**Instructions for the task:** Every line between the top of the data below and the line with "Here is the", both ends included, must be retyped exactly.

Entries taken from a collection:
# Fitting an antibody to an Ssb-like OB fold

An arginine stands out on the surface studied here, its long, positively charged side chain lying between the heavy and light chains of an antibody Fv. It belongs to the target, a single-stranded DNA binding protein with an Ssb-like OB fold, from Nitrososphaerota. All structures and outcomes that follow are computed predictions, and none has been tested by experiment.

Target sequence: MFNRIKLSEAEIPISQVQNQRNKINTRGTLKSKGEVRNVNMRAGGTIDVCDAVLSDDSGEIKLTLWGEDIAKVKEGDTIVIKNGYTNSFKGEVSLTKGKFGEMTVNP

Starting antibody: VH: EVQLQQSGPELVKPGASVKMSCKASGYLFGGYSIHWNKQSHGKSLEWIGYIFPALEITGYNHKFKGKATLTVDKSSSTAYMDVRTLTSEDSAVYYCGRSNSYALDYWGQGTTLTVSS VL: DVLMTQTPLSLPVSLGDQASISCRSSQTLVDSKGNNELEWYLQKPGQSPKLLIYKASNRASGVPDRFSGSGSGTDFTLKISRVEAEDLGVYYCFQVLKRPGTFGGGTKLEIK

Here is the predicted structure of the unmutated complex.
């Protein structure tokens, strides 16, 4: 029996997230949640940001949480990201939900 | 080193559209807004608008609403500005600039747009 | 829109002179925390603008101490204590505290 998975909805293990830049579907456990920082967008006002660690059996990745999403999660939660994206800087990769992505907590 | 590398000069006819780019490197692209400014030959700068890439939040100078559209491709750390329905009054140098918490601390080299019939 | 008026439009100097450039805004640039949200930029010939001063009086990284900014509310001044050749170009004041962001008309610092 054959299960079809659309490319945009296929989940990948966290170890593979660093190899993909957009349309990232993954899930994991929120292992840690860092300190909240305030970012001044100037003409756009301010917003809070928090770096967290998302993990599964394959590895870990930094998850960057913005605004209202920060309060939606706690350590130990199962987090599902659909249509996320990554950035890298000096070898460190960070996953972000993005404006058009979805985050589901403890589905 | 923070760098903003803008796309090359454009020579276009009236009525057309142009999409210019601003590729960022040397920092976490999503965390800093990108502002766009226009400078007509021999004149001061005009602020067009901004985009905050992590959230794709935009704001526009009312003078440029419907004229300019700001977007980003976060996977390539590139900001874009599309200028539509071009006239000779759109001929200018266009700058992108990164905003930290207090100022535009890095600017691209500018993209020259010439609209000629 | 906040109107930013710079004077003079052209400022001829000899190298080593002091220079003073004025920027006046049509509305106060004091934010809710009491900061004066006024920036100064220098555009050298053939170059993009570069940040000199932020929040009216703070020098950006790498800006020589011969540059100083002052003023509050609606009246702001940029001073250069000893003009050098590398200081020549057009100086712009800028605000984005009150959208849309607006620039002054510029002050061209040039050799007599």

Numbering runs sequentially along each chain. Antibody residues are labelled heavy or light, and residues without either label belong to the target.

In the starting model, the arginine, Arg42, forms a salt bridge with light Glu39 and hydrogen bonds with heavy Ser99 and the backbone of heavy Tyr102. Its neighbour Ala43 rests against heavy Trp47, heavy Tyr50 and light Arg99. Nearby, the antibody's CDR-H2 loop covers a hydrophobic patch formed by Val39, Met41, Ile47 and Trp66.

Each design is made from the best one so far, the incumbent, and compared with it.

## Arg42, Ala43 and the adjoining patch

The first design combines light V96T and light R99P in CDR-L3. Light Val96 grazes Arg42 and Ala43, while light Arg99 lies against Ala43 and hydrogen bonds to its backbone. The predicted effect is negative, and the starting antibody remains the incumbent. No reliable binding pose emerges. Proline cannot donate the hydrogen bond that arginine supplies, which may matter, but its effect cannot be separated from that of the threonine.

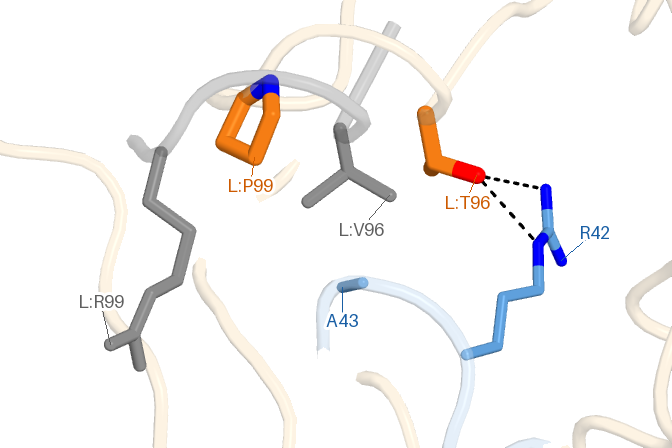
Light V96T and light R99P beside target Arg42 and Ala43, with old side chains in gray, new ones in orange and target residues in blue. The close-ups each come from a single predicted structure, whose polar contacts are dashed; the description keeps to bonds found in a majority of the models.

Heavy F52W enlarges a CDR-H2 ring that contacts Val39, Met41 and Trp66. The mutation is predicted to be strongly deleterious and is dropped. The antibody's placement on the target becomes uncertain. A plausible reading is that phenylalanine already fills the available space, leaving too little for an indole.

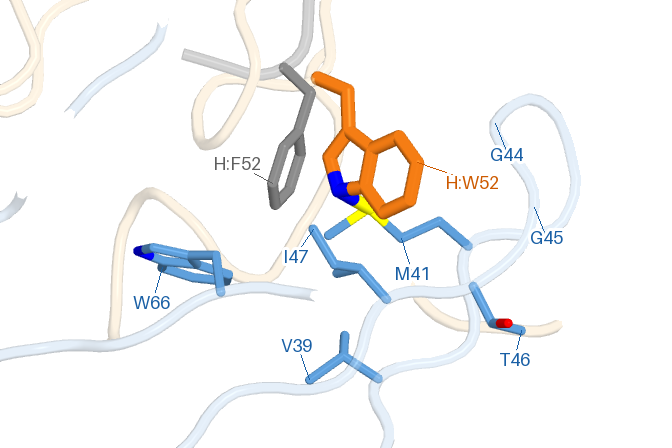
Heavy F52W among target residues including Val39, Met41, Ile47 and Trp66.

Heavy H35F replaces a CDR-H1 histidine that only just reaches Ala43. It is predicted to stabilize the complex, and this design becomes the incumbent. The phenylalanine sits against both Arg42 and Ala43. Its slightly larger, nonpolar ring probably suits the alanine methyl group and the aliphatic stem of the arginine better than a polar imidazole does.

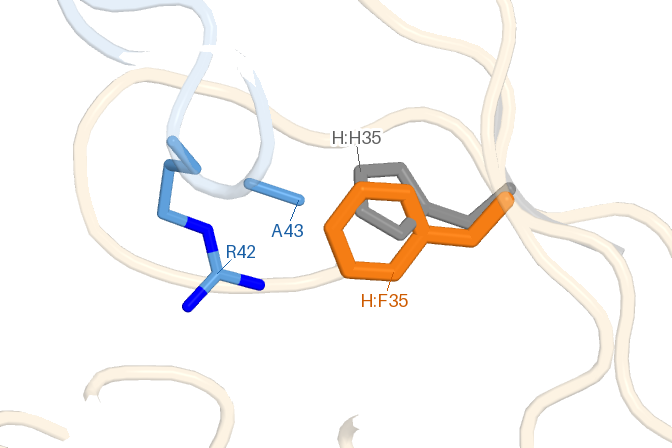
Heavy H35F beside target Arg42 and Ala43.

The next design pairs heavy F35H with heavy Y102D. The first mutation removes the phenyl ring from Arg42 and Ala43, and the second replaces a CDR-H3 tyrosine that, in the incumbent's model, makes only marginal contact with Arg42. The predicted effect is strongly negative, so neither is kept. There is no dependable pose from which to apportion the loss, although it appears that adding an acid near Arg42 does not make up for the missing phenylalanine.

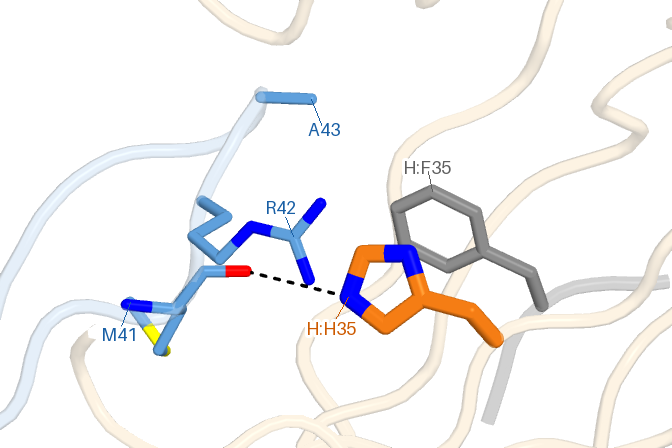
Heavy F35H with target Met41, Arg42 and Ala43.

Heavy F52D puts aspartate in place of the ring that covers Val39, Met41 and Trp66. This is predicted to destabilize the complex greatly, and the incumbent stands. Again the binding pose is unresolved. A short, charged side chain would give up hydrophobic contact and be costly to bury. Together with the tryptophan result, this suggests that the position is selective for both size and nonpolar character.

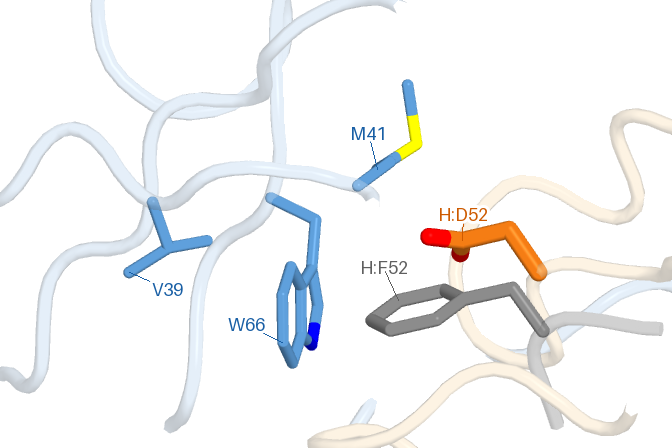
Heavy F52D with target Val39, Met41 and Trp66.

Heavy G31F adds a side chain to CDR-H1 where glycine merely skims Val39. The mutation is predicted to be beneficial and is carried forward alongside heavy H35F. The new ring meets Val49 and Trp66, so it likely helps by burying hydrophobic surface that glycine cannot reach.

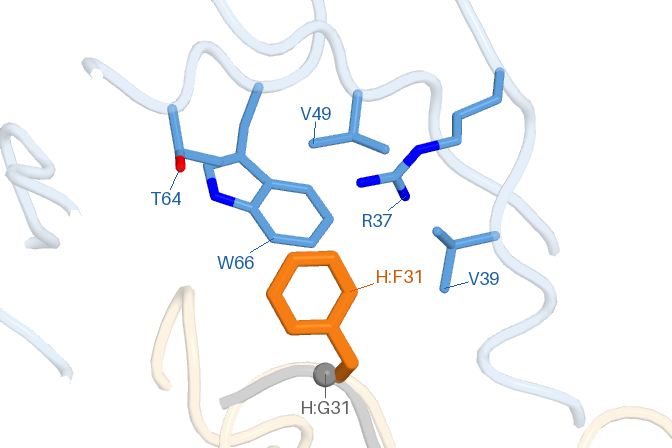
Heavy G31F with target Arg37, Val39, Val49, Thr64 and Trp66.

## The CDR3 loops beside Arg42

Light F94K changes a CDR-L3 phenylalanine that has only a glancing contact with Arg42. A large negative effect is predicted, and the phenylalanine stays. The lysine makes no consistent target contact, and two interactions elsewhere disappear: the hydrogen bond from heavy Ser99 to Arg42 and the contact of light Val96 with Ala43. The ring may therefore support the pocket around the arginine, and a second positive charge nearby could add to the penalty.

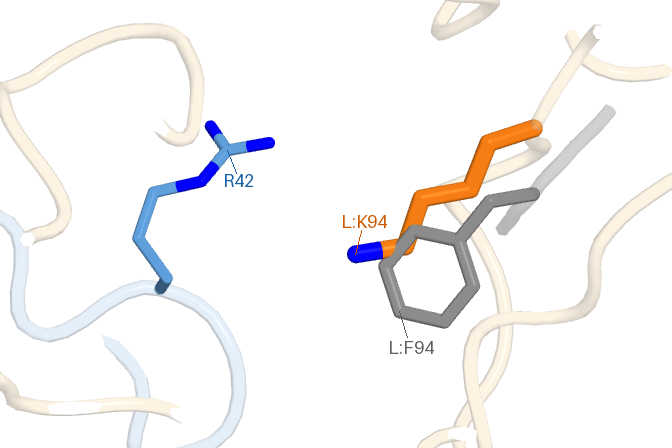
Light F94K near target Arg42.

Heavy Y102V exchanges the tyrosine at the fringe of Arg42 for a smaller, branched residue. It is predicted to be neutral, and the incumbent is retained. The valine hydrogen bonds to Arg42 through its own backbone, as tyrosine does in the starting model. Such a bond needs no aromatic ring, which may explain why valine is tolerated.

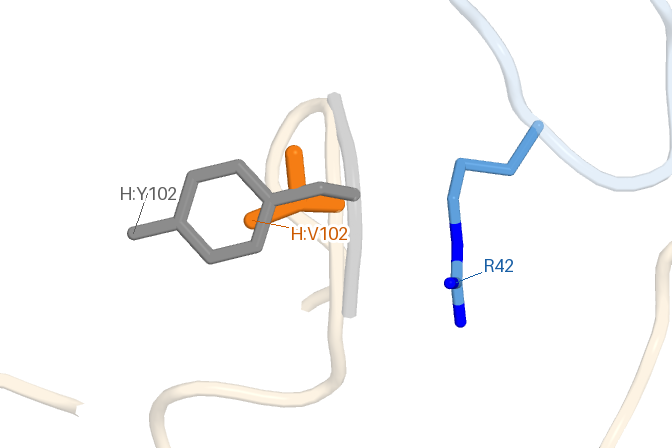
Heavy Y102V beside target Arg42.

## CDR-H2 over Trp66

**Completed task:**
# Fitting an antibody to an Ssb-like OB fold

An arginine stands out on the surface studied here, its long, positively charged side chain lying between the heavy and light chains of an antibody Fv. It belongs to the target, a single-stranded DNA binding protein with an Ssb-like OB fold, from Nitrososphaerota. All structures and outcomes that follow are computed predictions, and none has been tested by experiment.

Target sequence: MFNRIKLSEAEIPISQVQNQRNKINTRGTLKSKGEVRNVNMRAGGTIDVCDAVLSDDSGEIKLTLWGEDIAKVKEGDTIVIKNGYTNSFKGEVSLTKGKFGEMTVNP

Starting antibody: VH: EVQLQQSGPELVKPGASVKMSCKASGYLFGGYSIHWNKQSHGKSLEWIGYIFPALEITGYNHKFKGKATLTVDKSSSTAYMDVRTLTSEDSAVYYCGRSNSYALDYWGQGTTLTVSS VL: DVLMTQTPLSLPVSLGDQASISCRSSQTLVDSKGNNELEWYLQKPGQSPKLLIYKASNRASGVPDRFSGSGSGTDFTLKISRVEAEDLGVYYCFQVLKRPGTFGGGTKLEIK

Here is the predicted structure of the unmutated complex.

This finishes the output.